Over the next month, banks began to ponder the possibility of formal intervention. An August note from JPMorgan’s Michael Feroli received a lot of attention, for instance. We covered it pretty extensively in “Presenting, The Dollar Intervention Delusion“.
Since then, talk of actual FX intervention by the US has died down, and last week, we explained why. To wit, from “As Trump Threatens To Enter ‘Currency Manipulation Game’, Here’s How FX Intervention Works“:
… primarily because Trump’s incessant bullying of Powell and the uncertainty created by the trade war have together convinced the Fed of the need to lean dovish and, in all likelihood, cut rates. The assumption is that between a decelerating US economy, plunging yields and Fed cuts, the dollar will finally crack under pressure, placating Trump.
Bloomberg reiterates that on Wednesday. “Trump has placed blame for the strong dollar squarely on Powell. White House officials say the dollar is too strong because the Fed has kept rates too high, which is why Trump expects the Fed — and not Mnuchin — to weaken the greenback”, Mohsin and Jacobs write.
But, as we said a week ago, there is no guarantee that a dovish Fed will do the trick.

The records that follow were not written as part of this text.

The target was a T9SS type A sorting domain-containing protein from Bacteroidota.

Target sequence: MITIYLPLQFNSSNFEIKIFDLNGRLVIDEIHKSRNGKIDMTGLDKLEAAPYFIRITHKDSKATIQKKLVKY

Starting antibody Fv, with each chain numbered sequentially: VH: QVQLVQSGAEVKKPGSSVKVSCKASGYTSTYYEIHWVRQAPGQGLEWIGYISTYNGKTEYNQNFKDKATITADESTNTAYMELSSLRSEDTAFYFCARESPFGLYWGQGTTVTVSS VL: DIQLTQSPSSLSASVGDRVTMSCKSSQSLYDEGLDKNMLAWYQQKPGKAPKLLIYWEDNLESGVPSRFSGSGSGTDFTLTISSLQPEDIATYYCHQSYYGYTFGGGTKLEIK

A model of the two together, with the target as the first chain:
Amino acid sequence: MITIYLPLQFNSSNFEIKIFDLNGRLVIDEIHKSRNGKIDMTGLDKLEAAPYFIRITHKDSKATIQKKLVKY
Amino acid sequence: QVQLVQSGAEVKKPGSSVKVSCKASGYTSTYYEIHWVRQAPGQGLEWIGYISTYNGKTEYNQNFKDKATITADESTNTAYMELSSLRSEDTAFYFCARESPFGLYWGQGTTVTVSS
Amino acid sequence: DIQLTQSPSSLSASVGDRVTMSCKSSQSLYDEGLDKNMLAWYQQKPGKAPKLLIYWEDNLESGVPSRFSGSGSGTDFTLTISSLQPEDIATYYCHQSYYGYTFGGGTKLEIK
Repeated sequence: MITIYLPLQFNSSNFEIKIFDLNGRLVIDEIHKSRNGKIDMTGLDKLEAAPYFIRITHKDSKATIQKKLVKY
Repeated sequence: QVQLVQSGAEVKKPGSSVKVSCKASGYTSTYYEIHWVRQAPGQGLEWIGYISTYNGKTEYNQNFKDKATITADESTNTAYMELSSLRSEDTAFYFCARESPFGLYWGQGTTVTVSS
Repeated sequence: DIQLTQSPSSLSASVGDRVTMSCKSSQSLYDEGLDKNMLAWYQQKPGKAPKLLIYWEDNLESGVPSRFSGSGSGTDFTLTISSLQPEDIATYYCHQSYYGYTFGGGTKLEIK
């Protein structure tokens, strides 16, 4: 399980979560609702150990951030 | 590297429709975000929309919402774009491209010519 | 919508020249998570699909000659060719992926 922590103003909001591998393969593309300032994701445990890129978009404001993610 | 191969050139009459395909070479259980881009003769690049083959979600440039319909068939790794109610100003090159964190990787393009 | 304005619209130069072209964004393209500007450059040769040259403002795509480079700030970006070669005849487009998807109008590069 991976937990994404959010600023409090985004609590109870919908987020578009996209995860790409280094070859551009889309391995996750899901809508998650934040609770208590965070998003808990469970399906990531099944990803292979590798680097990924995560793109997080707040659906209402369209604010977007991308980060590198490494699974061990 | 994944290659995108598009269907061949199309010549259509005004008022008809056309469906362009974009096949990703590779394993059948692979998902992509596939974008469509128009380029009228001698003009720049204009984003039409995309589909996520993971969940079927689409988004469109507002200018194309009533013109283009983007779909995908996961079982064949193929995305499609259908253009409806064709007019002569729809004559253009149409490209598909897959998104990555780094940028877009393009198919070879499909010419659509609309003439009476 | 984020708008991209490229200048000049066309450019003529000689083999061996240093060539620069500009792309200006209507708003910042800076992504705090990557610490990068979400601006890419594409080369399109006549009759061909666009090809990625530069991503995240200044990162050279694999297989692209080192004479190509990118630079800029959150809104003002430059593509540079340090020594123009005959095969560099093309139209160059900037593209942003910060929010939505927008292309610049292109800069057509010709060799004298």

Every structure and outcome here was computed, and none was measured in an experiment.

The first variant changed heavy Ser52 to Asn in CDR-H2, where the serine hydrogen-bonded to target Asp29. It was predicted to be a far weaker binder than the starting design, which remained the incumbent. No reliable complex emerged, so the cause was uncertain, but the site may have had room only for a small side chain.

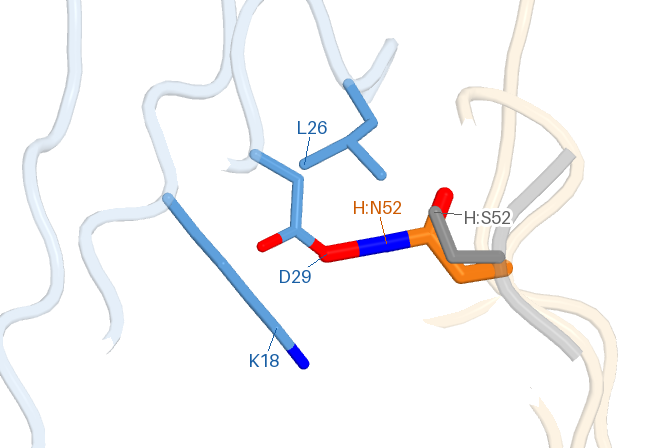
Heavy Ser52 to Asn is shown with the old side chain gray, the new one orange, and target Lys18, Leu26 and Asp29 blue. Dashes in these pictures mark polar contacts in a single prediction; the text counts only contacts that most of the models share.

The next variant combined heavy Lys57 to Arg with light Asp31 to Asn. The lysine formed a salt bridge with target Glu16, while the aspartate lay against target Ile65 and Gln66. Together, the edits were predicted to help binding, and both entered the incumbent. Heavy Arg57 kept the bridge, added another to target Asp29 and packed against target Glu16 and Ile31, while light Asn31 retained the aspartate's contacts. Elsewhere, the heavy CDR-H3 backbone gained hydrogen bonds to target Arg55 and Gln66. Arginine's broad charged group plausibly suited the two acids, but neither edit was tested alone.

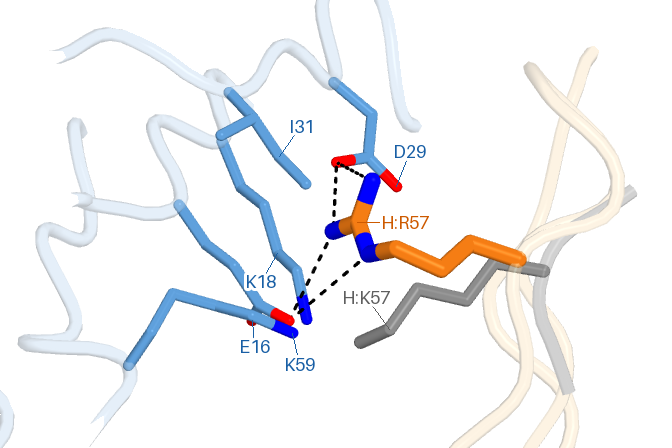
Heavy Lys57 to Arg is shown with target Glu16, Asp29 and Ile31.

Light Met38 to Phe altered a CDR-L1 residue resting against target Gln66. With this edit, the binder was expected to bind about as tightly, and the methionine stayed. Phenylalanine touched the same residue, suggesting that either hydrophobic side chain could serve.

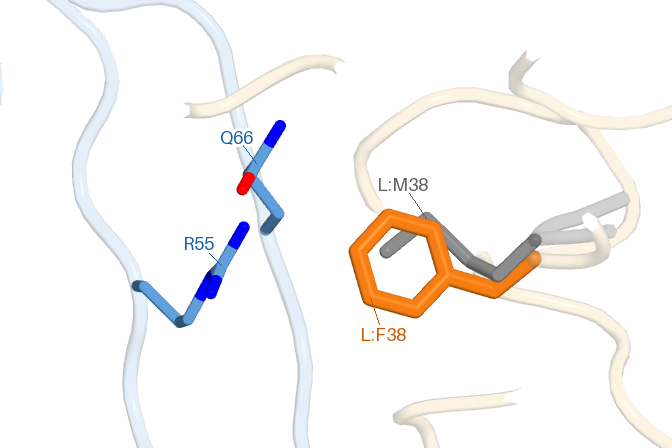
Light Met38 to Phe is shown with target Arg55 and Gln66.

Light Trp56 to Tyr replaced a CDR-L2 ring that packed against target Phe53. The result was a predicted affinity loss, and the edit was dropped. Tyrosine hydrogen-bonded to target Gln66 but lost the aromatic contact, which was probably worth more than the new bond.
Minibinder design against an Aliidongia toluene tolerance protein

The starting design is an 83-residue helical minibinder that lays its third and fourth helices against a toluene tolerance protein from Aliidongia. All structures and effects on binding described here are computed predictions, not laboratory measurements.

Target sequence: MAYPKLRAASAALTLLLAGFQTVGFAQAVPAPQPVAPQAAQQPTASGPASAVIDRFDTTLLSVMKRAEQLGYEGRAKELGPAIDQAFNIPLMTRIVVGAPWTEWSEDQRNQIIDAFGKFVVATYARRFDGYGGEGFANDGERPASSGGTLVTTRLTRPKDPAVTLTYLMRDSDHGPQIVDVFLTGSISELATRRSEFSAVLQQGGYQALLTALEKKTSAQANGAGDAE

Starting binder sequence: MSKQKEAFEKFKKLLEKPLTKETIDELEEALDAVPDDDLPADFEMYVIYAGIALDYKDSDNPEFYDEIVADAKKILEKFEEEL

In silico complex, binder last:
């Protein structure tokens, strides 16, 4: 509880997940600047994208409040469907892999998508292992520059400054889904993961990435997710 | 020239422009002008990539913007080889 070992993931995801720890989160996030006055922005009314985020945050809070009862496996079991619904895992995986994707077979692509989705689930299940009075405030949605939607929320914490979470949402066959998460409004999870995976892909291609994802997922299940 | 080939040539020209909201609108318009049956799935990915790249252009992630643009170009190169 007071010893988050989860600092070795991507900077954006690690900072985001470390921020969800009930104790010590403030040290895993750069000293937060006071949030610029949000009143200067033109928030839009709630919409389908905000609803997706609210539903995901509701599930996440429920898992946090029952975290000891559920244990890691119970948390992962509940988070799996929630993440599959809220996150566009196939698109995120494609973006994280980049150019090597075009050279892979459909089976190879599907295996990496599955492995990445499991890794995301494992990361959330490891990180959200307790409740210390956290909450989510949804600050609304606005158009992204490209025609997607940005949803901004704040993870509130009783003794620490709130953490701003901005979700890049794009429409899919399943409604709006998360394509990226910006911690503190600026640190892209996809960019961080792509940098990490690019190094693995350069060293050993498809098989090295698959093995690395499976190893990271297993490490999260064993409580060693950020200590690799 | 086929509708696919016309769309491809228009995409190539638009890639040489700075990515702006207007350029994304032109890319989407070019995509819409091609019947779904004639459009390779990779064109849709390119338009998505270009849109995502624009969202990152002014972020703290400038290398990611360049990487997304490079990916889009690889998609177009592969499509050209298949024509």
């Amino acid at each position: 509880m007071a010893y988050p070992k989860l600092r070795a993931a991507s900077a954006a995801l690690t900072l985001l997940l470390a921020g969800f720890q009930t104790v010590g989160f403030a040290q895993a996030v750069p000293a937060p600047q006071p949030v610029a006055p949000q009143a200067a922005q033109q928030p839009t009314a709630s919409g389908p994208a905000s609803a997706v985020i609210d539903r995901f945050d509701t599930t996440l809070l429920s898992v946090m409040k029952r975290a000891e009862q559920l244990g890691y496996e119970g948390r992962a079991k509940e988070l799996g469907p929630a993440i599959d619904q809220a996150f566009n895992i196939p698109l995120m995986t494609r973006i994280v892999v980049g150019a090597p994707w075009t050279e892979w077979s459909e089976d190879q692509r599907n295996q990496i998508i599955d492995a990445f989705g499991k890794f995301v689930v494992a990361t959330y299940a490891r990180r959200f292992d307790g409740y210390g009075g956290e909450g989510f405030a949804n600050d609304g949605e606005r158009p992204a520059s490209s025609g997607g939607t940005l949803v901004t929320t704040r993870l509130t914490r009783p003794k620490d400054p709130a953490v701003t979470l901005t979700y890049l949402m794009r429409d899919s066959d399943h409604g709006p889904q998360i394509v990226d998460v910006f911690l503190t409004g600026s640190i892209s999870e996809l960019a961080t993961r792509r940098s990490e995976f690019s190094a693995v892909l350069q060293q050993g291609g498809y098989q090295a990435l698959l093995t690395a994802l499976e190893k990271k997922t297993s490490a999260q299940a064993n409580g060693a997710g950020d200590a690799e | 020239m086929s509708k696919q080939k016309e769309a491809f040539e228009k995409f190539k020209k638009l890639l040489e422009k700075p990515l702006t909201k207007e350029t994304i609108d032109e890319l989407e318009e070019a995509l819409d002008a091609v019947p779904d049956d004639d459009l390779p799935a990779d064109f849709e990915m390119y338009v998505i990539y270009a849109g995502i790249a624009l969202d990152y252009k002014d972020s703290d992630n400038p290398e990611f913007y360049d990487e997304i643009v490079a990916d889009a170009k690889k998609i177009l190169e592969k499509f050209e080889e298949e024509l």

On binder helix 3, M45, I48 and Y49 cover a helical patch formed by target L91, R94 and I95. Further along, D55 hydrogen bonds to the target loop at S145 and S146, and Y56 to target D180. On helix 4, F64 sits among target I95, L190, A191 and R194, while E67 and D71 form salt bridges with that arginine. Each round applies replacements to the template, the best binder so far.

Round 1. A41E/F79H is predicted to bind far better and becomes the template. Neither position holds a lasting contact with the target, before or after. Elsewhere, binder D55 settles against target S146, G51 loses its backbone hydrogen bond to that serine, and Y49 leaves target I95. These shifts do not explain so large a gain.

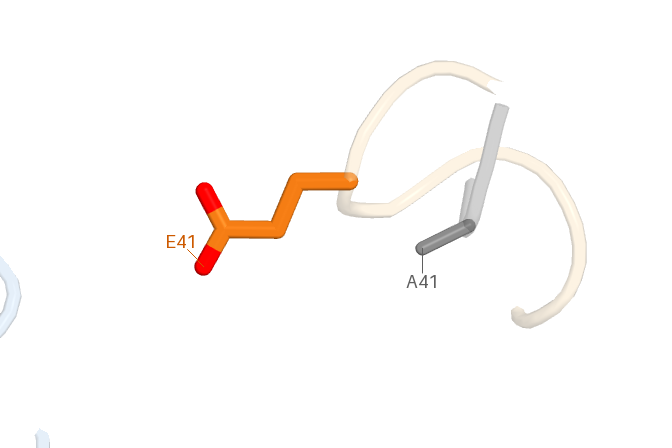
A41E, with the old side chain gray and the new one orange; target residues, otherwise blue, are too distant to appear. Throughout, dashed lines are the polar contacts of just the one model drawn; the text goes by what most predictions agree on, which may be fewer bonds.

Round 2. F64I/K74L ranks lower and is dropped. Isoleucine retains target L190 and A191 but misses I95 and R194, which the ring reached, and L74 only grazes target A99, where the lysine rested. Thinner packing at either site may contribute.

Indeed, plunging real rates in 2019 haven’t done much to take the wind out of the dollar’s sails, although that might not be a completely accurate characterization of the greenback, given it’s basically traded sideways.
The “problem” here is that the FOMC’s global counterparts have pivoted dovish too, and because Trump’s MAGA economy is still the “cleanest dirty shirt”, the Fed’s inclination to rate cuts hasn’t brought about much in the way of precipitous dollar weakness.
“So far, the White House has exerted indirect pressure on the dollar via the need for Fed easing”, ING wrote earlier this month. “If the dollar doesn’t start to fall later in the year, we suspect pressure will grow for the Treasury to take more direct action”.
Trump is of course aware that other central banks are inclined to cut rates and ease policy. Indeed, his already infamous “Mario D.” tweets following the ECB chief’s “whatever it takes” 2.0 moment in Sintra are a big reason why everyone is suddenly pondering the possibility of formal intervention by Mnuchin. Trump followed up last week with another round of “MATCH” exhortations.
As BofA wrote last month, verbal intervention from Trump is getting less effective over time.
If he can’t jawbone the greenback weaker and if Fed cuts don’t do the trick, it’s not out of the question that he’ll instruct Mnuchin to take action. In fact, some are now openly discussing “tinfoil hat” ideas. Given the limited firepower of the ESF (see below), CIBC actually went so far as to suggest recently that Trump might ask Mnuchin to compel the Fed to liquidate its balance sheet to boost the ammo. That isn’t CIBC’s base case, but they do note it “could create a lasting downward effect on USD valuation, given the incredible size of the Fed’s balance sheet”.
As ever, this whole thing is something of an insanity loop for Trump. His fiscal policies are responsible for keeping the US economy immune (until recently anyway) from weakness abroad, and that external weakness is in no small part a function of the trade war. In other words, he’s creating the conditions for dollar strength and then commanding the Fed to offset it while lambasting foreign central banks for protecting the interests of their own economies. It’s narcissistic to the point of absurdity, but consider the source.
The next step is probably for Mnuchin to try and talk the dollar lower, something he accidentally did in Davos early last year, prompting much tomato throwing.
The ultimate irony is that the whole thing could backfire in spectacular fashion, especially if the effort is too successful. “If the fall in the greenback’s value became disorderly, intensifying inflationary pressures might force the central bank to raise rates faster than either Powell or Trump would like”, Bloomberg correctly notes, adding that “should long-term bond yields rise as well, the economy could potentially slow, raising costs to finance the nation’s ballooning budget deficits”.